Many hospitals, health care systems and other health care providers currently have credit balances on their books representing unclaimed funds from payers, vendors and even patients. In addition to reporting and returning governmental program overpayments timely and complying with commercial payor contracts that may dictate how credit balances are handled with respect to the applicable payor, health care providers, like all businesses, are generally required under state law to report certain unclaimed funds, and, in some cases, turn over such funds to the state. Due to the potential for significant credit balances, health care providers may be the target of unclaimed property audits by states and could face financial liability for failure to satisfy applicable reporting requirements. States have engaged outside audit firms specifically to identify companies that have not filed unclaimed property reports in order to find unreported unclaimed property that must be turned over to the state.

Unclaimed property is most commonly in the form of intangible personal property for which there has been no owner activity for a specified period of time. Unclaimed property includes, among other things, uncashed payroll or vendor checks, credit balances, overpayments, unidentified remittances, and goods received but not invoiced. For health care providers, credit balances present one of largest sources of potential liability with respect to unclaimed property. Unclaimed credit balances can arise as a result of duplicate payment, overpayment, payments based on the wrong DRG, payments of the same bill by multiple sources, and unapplied cash or payment that cannot be matched to a specific patient or treatment. Because of this potential liability, health care providers should, among other things, monitor and return credit balances, understand the proper treatment of credit balances in connection with unclaimed property laws,  seek proactive solutions to limit the accumulation of credit balances, conduct due diligence with respect to credit balances and unclaimed property liability in any acquisition, and establish unclaimed property policies and procedures, including procedures to reconcile credit balances.

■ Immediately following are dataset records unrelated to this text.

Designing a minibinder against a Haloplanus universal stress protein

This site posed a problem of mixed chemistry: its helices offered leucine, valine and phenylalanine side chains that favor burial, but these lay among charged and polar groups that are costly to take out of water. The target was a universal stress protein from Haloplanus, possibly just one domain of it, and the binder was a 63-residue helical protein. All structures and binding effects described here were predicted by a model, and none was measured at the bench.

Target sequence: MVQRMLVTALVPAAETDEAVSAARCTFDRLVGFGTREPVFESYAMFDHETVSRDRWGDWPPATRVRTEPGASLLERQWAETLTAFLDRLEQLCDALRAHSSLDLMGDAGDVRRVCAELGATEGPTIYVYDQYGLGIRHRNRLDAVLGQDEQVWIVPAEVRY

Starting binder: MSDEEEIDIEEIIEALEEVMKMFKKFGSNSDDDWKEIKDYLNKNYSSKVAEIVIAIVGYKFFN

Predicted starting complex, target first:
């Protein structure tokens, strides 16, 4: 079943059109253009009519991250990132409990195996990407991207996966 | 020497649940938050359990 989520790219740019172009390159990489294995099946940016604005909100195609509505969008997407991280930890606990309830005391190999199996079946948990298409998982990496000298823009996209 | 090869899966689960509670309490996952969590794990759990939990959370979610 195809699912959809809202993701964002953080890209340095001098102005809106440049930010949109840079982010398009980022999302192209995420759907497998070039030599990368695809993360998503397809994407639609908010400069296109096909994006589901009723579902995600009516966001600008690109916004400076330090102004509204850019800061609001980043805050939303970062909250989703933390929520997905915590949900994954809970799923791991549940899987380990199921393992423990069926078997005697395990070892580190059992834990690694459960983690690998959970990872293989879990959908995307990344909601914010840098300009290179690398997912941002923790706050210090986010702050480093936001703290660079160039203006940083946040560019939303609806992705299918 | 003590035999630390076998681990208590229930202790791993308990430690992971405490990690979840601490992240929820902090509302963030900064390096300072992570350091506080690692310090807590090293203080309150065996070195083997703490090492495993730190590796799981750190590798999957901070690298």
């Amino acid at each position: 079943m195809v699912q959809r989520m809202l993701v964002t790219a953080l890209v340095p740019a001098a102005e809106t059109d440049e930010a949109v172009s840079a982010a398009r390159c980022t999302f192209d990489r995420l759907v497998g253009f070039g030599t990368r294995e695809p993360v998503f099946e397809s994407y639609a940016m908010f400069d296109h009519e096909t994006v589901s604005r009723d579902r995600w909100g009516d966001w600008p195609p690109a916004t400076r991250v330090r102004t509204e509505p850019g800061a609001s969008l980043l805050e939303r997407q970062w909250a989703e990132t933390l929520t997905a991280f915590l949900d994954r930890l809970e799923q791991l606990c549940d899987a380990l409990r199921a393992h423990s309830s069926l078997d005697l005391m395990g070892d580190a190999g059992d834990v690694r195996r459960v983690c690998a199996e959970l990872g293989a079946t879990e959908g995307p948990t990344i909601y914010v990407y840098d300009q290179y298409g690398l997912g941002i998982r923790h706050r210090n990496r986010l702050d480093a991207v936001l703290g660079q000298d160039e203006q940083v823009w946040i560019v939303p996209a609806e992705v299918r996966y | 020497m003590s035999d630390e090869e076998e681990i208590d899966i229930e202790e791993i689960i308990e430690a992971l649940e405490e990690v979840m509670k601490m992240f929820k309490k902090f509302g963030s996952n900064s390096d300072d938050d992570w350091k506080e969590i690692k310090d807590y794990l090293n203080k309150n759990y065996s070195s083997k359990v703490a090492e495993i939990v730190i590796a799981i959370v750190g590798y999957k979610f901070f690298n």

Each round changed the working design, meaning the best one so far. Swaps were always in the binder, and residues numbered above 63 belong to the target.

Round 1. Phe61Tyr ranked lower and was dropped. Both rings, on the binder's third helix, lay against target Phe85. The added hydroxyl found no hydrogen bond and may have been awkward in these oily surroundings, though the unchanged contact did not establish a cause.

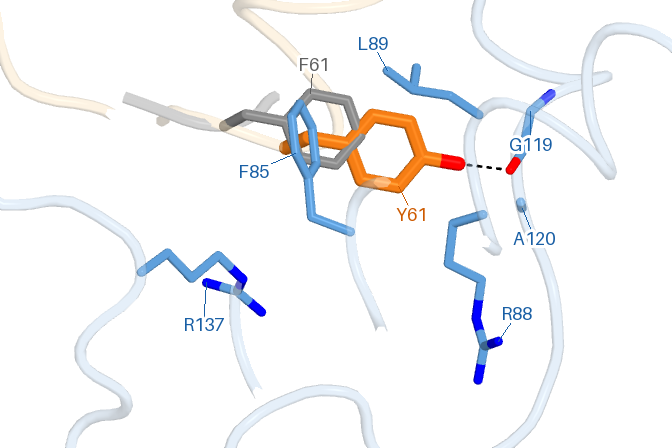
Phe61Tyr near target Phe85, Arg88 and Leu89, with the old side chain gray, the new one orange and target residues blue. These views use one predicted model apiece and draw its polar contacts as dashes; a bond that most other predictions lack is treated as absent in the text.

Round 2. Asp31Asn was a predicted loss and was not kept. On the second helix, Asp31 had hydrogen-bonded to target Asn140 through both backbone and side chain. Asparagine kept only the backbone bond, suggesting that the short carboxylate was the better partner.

Health care providers must navigate the applicable state law and the U.S. Supreme Court’s decision in Texas v. New Jersey to determine the state to whom and when the unclaimed property shall be reported. Every state requires companies to file annual unclaimed property reports. To the extent a health care provider is filing these reports, the health care provider should conduct internal audits and engage outside consultants and/or counsel to ensure that all unclaimed property, including credit balances, are properly being reported. To the extent a health care provider is not filing these reports, the provider should come into compliance with unclaimed property laws by voluntarily reporting past due property through a state’s voluntary disclosure or amnesty program, some of which can be initially negotiated  by outside counsel without identifying the provider. Importantly, if a provider has never filed these reports, the provider may be subject to liability with respect to unclaimed property from the time the provider was incorporated.